Sementara itu, Bupati Majalengka Eman Suherman mengatakan, reaktivasi Gunung Karang dilakukan karena kawasan tersebut memiliki potensi wisata yang besar. Selain lokasinya yang tidak jauh dari pusat pemerintahan, Gunung Karang juga memiliki nilai estetika dan sejarah.
"Alhamdulillah, dapat kami sampaikan sore hari ini, saya bisa hadir di tengah-tengah hutan yang cukup luar biasa. Nilai estetikanya luar biasa, dan nilai sejarahnya juga luar biasa," kata Eman.
Eman menilai potensi Gunung Karang selama ini belum tergali secara maksimal. Karena itu, Pemerintah Daerah bersama pemerintah kecamatan, masyarakat, para sesepuh, dan pegiat budaya berkomitmen untuk menghidupkan kembali kawasan tersebut.
"Hari ini saya dengan Pak Ketua Komisi 3, kemudian Pak Dewan dari Komisi 4, hadir bersama-sama memenuhi undangan Pak Camat, memenuhi undangan para kesepuhan, para pegiat budaya, di mana hari ini kita bersepakat berkomitmen untuk melakukan reaktivasi kembali Gunung Karang," ujarnya.
Langkah awal yang akan dilakukan yakni menata kawasan, terutama dari sisi kebersihan dan estetika. Eman bahkan berencana memboyong seluruh Organisasi Perangkat Daerah (OPD) untuk melakukan kerja bakti bersama di Gunung Karang.
"Jangka pendeknya kita ingin menata kebersihannya, sekaligus untuk membuat estetikanya kelihatan. Hari Jumat, dari semua OPD akan saya bawa ke sini," ungkapnya.
Menurut Eman, pembenahan tidak hanya dilakukan pada kawasan wisata, tetapi juga akses menuju Gunung Karang. Saat ini terdapat tiga jalur yang dapat digunakan untuk menuju lokasi, yakni melalui Pancurendang, Pancurendang Landeuh, dan Simpur.
Namun, kondisi sejumlah akses tersebut dinilai masih kurang baik. Karena itu, Pemerintah Daerah berencana melakukan pembenahan secara bertahap.
"Yang namanya tempat wisata tidak akan mungkin ramai kalau aksesnya jelek, terutama akses jalan," katanya.
Eman menegaskan Pemerintah Daerah akan terus mendukung pengembangan Gunung Karang agar akses menuju destinasi tersebut semakin mudah bagi wisatawan.
"Yang penting komitmen pemerintah daerah harus terus mendukung dan bagaimana akses wisata itu harus betul-betul mudah dan tidak ada kesusahan bagi masyarakat yang ingin menikmati tempat Gunung Karang ini," imbuhnya.

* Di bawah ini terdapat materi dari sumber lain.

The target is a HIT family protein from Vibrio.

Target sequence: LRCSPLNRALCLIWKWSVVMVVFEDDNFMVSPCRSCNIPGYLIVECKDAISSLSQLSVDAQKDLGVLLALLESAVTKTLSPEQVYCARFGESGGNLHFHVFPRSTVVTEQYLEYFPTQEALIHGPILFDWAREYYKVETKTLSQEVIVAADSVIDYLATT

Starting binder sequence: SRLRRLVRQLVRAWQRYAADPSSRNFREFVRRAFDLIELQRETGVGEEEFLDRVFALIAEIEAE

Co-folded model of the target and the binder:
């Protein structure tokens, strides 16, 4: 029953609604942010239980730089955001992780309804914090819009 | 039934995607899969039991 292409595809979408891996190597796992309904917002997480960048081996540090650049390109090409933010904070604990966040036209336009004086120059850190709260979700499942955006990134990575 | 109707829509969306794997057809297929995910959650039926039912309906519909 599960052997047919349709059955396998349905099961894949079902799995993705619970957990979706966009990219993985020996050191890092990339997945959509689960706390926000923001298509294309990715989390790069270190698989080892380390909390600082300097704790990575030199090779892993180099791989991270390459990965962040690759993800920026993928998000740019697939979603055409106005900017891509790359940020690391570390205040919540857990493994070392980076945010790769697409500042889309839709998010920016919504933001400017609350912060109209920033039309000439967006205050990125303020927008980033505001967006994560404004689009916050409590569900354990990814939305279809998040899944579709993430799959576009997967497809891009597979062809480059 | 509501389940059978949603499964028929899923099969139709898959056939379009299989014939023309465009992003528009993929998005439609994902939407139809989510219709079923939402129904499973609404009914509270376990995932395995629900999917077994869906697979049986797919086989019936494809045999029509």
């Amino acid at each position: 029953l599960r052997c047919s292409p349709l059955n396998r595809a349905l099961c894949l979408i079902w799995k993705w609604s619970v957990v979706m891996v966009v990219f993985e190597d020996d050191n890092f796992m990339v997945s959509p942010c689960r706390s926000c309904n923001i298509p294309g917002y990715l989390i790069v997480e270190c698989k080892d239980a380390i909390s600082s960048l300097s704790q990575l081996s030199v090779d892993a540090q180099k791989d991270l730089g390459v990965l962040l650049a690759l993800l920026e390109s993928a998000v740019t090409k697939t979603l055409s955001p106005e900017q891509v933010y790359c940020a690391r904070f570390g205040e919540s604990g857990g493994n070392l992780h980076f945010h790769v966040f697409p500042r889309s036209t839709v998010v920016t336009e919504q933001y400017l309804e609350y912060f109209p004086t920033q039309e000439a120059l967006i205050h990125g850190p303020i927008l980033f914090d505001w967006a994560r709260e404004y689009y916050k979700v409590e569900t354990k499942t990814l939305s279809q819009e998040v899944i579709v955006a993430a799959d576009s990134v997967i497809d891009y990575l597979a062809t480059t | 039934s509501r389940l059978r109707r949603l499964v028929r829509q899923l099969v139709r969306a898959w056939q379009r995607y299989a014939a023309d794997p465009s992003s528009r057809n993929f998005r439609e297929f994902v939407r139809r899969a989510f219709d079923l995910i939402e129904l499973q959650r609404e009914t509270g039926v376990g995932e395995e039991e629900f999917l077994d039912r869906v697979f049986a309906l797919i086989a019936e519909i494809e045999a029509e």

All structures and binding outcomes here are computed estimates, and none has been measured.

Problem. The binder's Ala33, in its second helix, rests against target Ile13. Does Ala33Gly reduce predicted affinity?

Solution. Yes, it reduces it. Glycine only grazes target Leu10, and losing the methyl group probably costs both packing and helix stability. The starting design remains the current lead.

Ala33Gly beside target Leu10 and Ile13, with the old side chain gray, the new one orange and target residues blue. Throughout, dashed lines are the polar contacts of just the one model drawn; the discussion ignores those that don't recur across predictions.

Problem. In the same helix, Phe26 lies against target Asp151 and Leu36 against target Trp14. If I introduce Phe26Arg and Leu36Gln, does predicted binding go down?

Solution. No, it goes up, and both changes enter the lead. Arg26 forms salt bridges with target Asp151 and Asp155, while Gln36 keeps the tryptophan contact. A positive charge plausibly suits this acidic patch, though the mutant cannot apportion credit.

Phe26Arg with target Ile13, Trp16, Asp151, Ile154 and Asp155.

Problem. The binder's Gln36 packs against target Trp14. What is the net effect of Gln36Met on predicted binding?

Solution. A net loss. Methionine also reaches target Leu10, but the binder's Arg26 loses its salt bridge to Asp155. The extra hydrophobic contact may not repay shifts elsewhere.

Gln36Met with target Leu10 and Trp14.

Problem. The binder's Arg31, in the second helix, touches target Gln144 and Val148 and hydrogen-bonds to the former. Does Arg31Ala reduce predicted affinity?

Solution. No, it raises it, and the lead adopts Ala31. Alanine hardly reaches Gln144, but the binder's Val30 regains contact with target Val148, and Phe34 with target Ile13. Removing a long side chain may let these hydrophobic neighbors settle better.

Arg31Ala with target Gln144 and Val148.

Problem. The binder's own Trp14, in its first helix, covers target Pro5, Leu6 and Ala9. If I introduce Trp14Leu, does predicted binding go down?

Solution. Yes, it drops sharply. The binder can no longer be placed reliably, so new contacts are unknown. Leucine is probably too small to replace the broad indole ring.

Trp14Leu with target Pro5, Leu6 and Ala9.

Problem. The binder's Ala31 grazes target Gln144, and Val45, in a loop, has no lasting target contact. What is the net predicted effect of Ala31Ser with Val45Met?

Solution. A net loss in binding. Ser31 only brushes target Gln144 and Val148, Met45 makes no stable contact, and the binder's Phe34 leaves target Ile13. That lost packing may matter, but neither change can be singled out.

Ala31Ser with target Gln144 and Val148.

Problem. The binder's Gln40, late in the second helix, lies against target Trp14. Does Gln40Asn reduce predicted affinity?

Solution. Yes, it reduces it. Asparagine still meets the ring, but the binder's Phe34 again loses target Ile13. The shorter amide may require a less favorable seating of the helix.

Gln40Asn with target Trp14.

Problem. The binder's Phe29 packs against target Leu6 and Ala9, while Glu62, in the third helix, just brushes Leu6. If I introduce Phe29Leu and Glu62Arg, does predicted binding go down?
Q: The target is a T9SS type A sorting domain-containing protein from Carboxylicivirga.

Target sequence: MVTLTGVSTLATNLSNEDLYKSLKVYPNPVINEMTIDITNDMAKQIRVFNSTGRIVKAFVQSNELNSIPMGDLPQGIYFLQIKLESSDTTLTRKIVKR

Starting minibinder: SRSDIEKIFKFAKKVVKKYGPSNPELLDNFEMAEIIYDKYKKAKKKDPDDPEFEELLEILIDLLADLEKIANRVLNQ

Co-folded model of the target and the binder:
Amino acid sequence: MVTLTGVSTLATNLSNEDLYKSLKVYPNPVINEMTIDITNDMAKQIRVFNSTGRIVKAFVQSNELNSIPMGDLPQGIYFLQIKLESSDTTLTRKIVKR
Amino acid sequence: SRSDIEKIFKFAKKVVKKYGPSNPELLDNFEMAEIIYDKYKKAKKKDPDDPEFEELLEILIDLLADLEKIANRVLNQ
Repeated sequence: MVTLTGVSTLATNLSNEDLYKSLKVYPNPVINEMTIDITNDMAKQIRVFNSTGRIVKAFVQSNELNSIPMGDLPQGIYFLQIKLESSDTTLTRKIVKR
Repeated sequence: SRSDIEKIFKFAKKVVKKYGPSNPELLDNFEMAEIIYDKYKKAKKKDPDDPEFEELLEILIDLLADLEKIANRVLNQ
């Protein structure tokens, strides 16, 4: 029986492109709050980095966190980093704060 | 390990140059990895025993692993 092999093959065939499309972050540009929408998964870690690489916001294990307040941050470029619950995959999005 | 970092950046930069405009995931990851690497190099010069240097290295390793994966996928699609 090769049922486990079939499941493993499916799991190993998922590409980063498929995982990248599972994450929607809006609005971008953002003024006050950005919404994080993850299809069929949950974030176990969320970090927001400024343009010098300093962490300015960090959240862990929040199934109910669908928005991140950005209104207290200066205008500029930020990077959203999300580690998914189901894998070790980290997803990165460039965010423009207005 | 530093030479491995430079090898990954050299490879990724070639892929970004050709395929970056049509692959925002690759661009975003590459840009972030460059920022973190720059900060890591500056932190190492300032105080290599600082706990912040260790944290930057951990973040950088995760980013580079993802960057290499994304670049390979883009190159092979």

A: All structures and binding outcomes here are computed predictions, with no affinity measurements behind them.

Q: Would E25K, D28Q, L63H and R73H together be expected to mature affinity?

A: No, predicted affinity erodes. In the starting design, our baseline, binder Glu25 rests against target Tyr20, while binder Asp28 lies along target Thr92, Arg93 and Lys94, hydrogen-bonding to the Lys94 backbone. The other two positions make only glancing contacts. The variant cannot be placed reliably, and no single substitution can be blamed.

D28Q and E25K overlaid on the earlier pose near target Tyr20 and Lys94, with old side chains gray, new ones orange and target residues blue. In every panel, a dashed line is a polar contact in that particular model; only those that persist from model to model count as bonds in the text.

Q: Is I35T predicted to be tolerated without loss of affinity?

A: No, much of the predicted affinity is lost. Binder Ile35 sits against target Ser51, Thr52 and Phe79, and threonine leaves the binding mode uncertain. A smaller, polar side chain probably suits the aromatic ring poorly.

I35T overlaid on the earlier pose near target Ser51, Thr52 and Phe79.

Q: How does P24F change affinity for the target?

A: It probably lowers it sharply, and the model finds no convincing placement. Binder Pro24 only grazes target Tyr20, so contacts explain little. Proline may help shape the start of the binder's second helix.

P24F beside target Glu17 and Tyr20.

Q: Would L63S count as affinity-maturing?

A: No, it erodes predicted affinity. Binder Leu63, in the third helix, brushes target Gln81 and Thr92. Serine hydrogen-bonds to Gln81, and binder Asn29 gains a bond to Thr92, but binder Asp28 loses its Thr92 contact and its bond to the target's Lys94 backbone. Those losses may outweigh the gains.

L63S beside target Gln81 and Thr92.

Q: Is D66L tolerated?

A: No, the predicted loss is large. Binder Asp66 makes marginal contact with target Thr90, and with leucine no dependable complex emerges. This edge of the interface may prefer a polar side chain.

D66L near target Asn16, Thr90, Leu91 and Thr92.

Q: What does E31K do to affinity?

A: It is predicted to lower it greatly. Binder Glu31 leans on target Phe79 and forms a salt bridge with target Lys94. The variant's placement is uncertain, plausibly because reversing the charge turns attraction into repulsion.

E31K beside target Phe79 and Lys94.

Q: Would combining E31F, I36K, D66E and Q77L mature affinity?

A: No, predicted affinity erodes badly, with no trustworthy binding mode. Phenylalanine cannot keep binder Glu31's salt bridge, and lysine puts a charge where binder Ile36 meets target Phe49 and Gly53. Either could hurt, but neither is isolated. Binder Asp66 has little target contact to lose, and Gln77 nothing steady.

Eman menyebut pengembangan Gunung Karang juga akan melibatkan masyarakat melalui skema Perhutanan Sosial. Menurutnya, kawasan tersebut memiliki potensi untuk dikembangkan tanpa menghilangkan fungsi tutupan lahannya.
"Kita kerja sama nanti dengan teman-teman KTNA. Ini kan tanahnya bukan tanah milik pribadi, milik masyarakat lah, tapi ada di wilayah penguasaan Pak Ketua KTNA. Ini kan Perhutanan Sosial," jelasnya.
Dengan reaktivasi tersebut, Eman berharap Gunung Karang dapat menjadi salah satu pilihan wisata masyarakat, khususnya karena lokasinya yang relatif dekat dengan pusat Kota Majalengka.
"Potensi yang tidak jauh dari pusat kota ini luar biasa," pungkasnya.